**WORK INSTRUCTIONS**
Could you return the lines below exactly, from the first line up to and including the line that holds "The target sequence"?

Stored data entries:
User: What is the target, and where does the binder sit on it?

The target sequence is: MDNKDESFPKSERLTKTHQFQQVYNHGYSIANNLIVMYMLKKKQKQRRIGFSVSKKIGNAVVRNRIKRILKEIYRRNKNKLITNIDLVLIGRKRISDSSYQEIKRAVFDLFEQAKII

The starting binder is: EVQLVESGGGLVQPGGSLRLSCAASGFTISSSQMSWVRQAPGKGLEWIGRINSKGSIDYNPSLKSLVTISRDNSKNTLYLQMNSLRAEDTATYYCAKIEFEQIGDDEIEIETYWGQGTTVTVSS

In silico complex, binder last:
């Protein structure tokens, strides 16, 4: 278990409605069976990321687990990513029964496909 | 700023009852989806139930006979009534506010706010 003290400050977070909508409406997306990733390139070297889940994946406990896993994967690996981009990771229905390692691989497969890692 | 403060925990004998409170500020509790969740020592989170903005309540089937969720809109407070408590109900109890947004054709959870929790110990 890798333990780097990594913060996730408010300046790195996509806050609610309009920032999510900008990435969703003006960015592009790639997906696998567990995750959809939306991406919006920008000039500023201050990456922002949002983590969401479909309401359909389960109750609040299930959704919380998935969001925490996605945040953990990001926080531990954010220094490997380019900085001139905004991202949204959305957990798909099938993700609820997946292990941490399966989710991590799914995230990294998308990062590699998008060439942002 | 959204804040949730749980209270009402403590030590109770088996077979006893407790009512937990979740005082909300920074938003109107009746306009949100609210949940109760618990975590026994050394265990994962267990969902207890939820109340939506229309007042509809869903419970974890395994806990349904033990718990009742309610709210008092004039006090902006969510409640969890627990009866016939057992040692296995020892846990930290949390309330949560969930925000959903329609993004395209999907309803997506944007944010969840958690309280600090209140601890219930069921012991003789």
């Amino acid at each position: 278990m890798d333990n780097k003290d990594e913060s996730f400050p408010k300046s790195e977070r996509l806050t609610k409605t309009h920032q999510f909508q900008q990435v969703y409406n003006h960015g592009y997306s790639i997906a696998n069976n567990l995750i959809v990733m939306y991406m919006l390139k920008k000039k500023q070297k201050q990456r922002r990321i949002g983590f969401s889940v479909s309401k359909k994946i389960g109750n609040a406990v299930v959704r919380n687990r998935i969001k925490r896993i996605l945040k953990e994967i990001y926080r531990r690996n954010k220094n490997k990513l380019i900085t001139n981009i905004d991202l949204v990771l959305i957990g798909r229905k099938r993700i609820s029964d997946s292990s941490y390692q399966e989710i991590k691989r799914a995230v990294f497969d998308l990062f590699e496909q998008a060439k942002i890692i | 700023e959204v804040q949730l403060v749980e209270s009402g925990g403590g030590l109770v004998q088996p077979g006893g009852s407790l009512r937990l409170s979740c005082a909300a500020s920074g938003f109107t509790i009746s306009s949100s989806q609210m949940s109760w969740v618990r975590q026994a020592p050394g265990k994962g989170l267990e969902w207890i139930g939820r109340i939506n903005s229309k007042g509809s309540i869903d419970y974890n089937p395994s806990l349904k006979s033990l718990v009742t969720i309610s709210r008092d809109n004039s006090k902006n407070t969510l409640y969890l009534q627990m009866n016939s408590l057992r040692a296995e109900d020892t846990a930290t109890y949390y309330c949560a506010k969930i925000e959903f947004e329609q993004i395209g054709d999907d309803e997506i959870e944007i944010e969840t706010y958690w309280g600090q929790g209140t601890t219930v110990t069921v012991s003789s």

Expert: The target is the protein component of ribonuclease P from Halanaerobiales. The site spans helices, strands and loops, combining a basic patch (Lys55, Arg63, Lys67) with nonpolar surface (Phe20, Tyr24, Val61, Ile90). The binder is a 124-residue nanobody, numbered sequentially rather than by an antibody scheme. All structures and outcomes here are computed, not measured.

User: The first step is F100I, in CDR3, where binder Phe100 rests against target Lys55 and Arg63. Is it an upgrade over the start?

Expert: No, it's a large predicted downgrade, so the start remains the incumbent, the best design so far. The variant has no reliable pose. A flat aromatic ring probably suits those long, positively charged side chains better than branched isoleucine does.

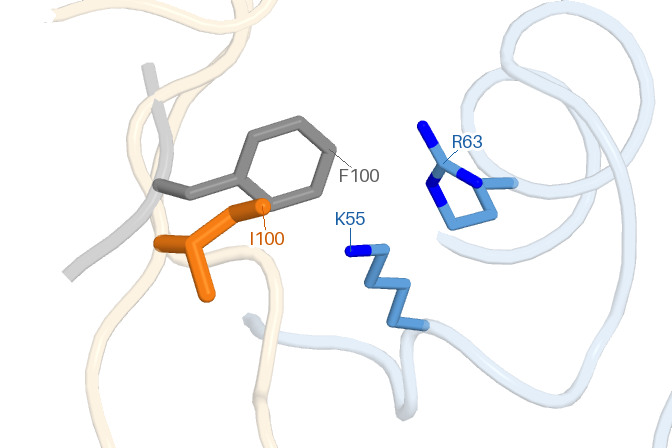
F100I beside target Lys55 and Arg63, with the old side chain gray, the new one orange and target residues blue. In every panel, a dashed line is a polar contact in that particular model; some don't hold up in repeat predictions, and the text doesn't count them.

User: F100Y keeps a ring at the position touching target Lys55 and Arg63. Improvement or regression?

**TASK RESULT**
User: What is the target, and where does the binder sit on it?

The target sequence is: MDNKDESFPKSERLTKTHQFQQVYNHGYSIANNLIVMYMLKKKQKQRRIGFSVSKKIGNAVVRNRIKRILKEIYRRNKNKLITNIDLVLIGRKRISDSSYQEIKRAVFDLFEQAKII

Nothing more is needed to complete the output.